> **THE PROBLEM**:
Transcribe, exactly and without pictures, the lines below from the line with "The p.Tyr101Phe site" to the line with "## Round 6: p.Ser103Pro", both ends included, and no others.

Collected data
Start of Block
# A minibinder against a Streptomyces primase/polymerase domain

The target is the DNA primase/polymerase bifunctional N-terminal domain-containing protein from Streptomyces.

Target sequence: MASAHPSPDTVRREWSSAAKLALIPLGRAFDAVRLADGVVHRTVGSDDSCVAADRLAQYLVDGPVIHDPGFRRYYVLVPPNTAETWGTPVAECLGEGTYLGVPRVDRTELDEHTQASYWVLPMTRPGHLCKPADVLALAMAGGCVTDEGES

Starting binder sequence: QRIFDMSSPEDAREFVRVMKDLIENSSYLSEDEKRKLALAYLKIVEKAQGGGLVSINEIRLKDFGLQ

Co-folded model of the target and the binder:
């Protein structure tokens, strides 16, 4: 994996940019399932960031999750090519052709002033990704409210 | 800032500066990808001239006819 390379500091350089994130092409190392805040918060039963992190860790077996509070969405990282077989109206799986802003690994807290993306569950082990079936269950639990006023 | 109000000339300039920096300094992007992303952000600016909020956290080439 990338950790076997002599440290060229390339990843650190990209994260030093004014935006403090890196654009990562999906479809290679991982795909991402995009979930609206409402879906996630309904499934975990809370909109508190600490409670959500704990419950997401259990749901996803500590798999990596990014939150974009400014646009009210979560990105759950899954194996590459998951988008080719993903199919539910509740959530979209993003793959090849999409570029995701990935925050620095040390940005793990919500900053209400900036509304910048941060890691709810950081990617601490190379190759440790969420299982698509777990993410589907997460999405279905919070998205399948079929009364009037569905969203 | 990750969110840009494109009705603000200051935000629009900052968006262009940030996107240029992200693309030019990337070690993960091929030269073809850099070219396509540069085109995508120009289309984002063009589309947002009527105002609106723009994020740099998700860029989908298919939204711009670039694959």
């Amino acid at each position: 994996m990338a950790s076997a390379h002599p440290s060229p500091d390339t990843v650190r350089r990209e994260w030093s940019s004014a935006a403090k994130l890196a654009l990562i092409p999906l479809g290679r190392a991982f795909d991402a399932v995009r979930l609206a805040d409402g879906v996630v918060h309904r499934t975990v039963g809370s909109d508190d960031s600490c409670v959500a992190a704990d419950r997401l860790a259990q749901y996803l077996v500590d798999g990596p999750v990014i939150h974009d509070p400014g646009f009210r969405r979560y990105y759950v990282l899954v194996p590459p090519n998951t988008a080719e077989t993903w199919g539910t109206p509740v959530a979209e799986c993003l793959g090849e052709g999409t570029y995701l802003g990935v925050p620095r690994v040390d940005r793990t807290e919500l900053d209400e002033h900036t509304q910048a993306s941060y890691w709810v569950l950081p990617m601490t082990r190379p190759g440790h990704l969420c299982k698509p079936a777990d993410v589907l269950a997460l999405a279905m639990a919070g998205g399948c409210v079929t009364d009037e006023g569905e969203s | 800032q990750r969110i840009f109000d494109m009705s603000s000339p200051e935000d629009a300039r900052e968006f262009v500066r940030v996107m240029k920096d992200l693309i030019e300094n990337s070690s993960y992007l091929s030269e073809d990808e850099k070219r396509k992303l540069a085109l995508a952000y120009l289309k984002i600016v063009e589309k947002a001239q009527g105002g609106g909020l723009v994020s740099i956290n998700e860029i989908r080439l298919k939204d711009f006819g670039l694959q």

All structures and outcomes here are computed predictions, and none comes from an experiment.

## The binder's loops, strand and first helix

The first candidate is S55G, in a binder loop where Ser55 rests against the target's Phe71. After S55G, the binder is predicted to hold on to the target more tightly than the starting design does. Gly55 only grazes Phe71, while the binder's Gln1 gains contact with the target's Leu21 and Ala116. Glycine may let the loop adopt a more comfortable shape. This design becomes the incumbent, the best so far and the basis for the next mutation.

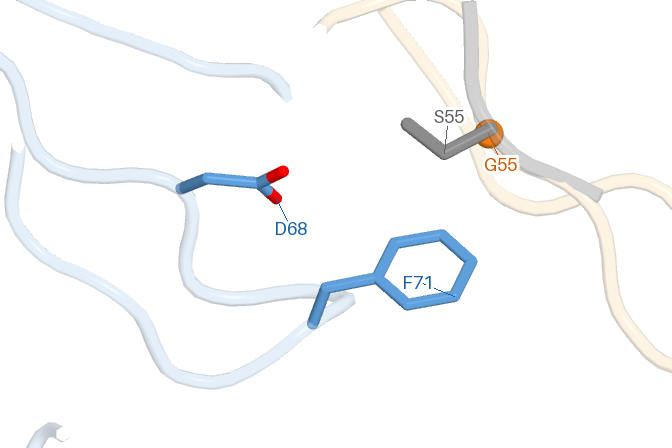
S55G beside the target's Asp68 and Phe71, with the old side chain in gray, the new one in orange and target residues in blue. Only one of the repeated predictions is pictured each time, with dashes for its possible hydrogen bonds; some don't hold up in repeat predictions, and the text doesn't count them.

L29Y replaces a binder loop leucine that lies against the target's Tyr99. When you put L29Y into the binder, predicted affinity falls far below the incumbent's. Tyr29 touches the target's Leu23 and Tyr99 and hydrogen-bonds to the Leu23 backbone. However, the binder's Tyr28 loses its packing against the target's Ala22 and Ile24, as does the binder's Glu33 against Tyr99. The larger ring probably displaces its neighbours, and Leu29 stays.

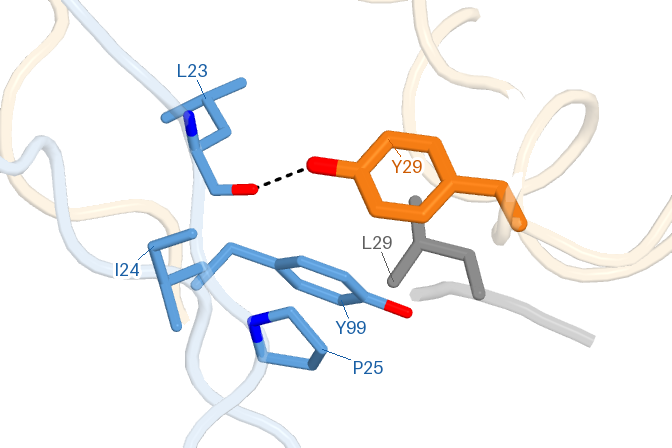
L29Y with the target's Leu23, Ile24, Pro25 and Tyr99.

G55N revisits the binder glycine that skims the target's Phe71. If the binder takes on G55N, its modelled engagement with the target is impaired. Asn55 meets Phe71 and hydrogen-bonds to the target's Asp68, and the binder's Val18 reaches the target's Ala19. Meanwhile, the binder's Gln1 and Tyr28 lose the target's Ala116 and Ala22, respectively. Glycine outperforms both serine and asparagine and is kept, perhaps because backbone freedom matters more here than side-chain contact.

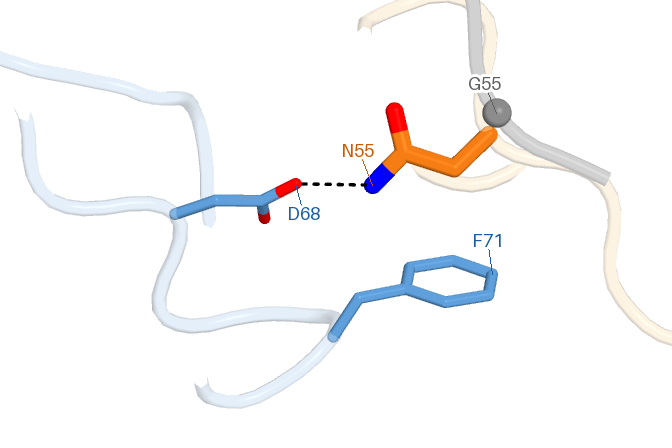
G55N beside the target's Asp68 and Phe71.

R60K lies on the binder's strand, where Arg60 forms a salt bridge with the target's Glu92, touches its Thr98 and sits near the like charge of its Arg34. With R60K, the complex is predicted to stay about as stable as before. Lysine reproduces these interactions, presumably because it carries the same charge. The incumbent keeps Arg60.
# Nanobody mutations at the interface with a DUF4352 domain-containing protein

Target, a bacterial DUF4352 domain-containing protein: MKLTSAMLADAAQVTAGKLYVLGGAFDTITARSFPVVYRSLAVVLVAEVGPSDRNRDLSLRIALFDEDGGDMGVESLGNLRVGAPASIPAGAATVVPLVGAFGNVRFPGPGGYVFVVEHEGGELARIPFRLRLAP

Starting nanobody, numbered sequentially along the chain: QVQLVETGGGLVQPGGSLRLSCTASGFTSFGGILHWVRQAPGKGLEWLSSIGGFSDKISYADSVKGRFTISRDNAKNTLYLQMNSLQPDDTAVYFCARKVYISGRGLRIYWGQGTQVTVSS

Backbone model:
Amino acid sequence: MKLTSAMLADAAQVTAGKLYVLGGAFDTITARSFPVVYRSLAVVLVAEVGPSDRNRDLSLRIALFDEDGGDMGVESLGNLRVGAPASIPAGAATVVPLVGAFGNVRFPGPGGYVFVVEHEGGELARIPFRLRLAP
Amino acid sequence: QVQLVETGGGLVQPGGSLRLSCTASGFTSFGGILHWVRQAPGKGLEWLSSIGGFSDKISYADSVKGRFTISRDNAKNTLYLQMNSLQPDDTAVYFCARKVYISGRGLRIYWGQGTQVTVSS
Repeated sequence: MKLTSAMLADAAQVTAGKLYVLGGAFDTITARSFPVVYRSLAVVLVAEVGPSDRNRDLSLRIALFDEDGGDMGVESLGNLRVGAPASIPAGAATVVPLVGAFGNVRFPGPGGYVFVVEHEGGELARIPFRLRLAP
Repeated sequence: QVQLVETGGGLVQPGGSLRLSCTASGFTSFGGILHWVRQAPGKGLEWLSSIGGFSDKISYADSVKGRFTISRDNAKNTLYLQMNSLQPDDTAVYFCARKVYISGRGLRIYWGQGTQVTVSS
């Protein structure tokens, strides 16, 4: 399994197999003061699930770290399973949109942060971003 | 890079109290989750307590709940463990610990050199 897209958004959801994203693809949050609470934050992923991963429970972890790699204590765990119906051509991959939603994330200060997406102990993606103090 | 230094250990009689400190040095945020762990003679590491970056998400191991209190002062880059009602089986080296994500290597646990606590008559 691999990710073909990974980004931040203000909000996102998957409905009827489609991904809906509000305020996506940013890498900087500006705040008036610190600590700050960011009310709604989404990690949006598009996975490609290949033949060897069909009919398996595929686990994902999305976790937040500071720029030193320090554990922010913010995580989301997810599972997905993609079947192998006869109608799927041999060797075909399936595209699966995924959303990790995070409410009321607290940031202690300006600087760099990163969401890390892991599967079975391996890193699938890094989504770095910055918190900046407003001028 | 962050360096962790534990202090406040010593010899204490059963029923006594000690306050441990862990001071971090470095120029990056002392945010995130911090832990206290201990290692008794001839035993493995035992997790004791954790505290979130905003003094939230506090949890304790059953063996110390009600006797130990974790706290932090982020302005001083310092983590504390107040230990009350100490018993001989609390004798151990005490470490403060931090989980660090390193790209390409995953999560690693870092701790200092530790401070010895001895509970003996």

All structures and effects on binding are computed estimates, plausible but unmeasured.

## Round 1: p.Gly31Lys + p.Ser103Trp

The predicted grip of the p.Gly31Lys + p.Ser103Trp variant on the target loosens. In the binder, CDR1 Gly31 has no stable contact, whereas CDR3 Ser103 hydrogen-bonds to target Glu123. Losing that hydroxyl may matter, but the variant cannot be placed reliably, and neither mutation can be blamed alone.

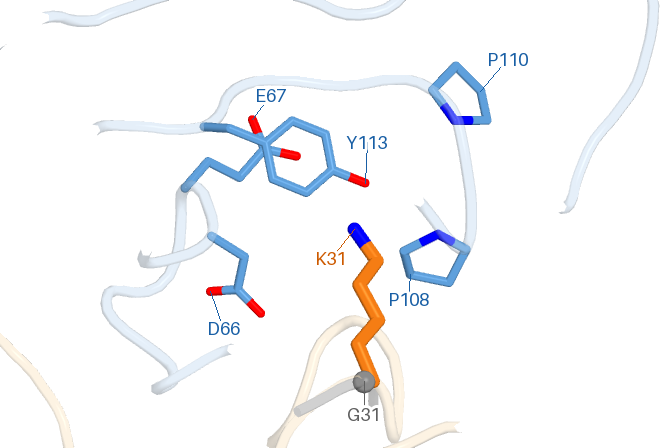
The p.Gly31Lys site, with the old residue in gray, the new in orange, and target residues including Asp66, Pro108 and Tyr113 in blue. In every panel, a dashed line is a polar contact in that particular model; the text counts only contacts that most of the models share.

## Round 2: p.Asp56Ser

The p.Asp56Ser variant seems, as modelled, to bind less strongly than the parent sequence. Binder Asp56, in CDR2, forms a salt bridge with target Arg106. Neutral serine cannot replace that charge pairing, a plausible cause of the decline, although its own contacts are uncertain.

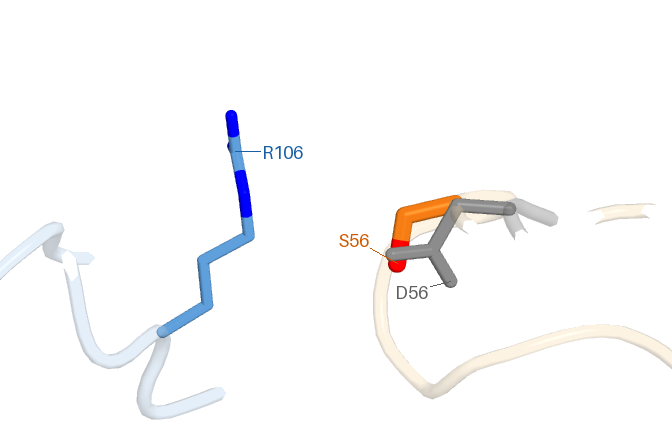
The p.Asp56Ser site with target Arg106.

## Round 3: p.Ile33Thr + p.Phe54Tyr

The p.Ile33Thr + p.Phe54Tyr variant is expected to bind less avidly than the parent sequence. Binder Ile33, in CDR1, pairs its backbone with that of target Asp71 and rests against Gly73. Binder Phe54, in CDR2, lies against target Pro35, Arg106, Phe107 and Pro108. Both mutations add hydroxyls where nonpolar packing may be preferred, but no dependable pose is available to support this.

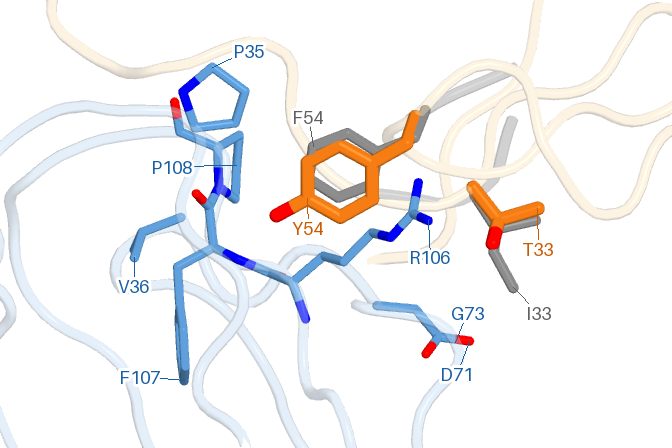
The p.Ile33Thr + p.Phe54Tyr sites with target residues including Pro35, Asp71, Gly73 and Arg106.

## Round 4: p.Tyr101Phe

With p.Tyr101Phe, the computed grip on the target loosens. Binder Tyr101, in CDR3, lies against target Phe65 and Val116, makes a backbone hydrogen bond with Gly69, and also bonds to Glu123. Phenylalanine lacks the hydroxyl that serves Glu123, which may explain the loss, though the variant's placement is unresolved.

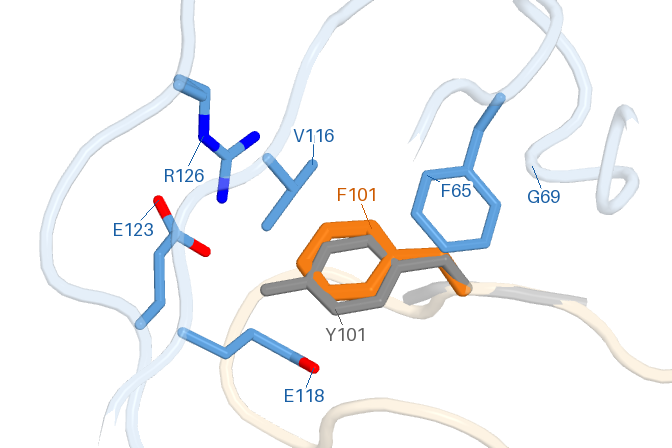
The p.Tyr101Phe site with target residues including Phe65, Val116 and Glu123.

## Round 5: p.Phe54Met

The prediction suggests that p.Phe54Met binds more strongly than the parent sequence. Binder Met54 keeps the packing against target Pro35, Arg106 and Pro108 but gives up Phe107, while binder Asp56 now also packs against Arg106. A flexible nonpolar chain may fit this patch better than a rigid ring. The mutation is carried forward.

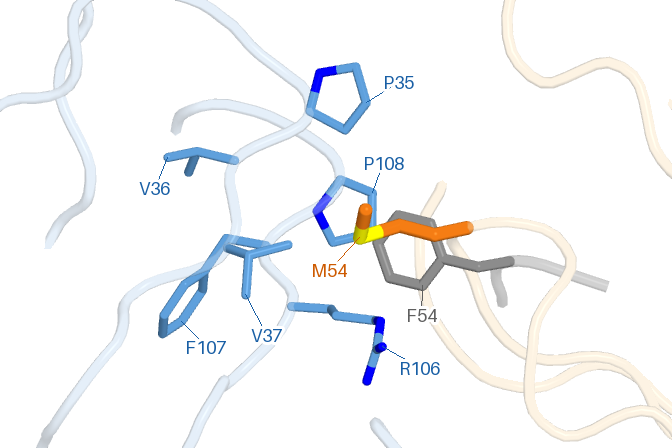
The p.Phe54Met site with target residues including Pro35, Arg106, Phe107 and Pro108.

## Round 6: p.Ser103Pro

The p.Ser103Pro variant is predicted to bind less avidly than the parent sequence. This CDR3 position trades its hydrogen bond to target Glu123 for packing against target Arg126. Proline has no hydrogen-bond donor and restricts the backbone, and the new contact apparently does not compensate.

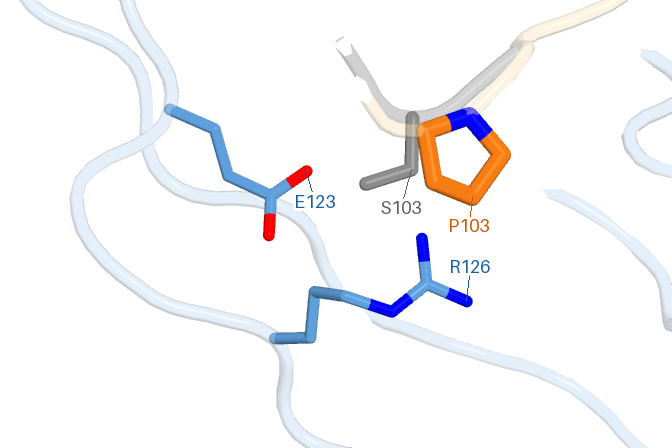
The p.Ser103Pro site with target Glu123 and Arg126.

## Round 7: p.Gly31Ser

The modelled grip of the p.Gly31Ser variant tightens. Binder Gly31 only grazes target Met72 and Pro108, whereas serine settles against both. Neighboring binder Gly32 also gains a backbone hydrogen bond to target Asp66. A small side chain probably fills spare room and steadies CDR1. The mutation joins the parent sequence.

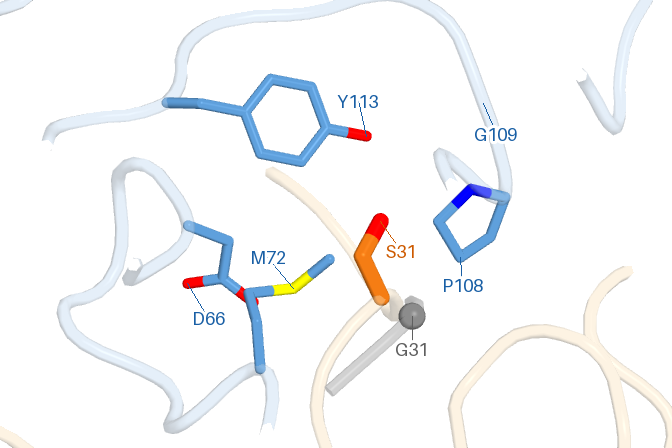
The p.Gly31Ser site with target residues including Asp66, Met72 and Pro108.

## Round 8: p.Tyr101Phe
End of Block
> **EXPECTED ANSWER**:
The p.Tyr101Phe site with target residues including Phe65, Val116 and Glu123.

## Round 5: p.Phe54Met

The prediction suggests that p.Phe54Met binds more strongly than the parent sequence. Binder Met54 keeps the packing against target Pro35, Arg106 and Pro108 but gives up Phe107, while binder Asp56 now also packs against Arg106. A flexible nonpolar chain may fit this patch better than a rigid ring. The mutation is carried forward.

The p.Phe54Met site with target residues including Pro35, Arg106, Phe107 and Pro108.

## Round 6: p.Ser103Pro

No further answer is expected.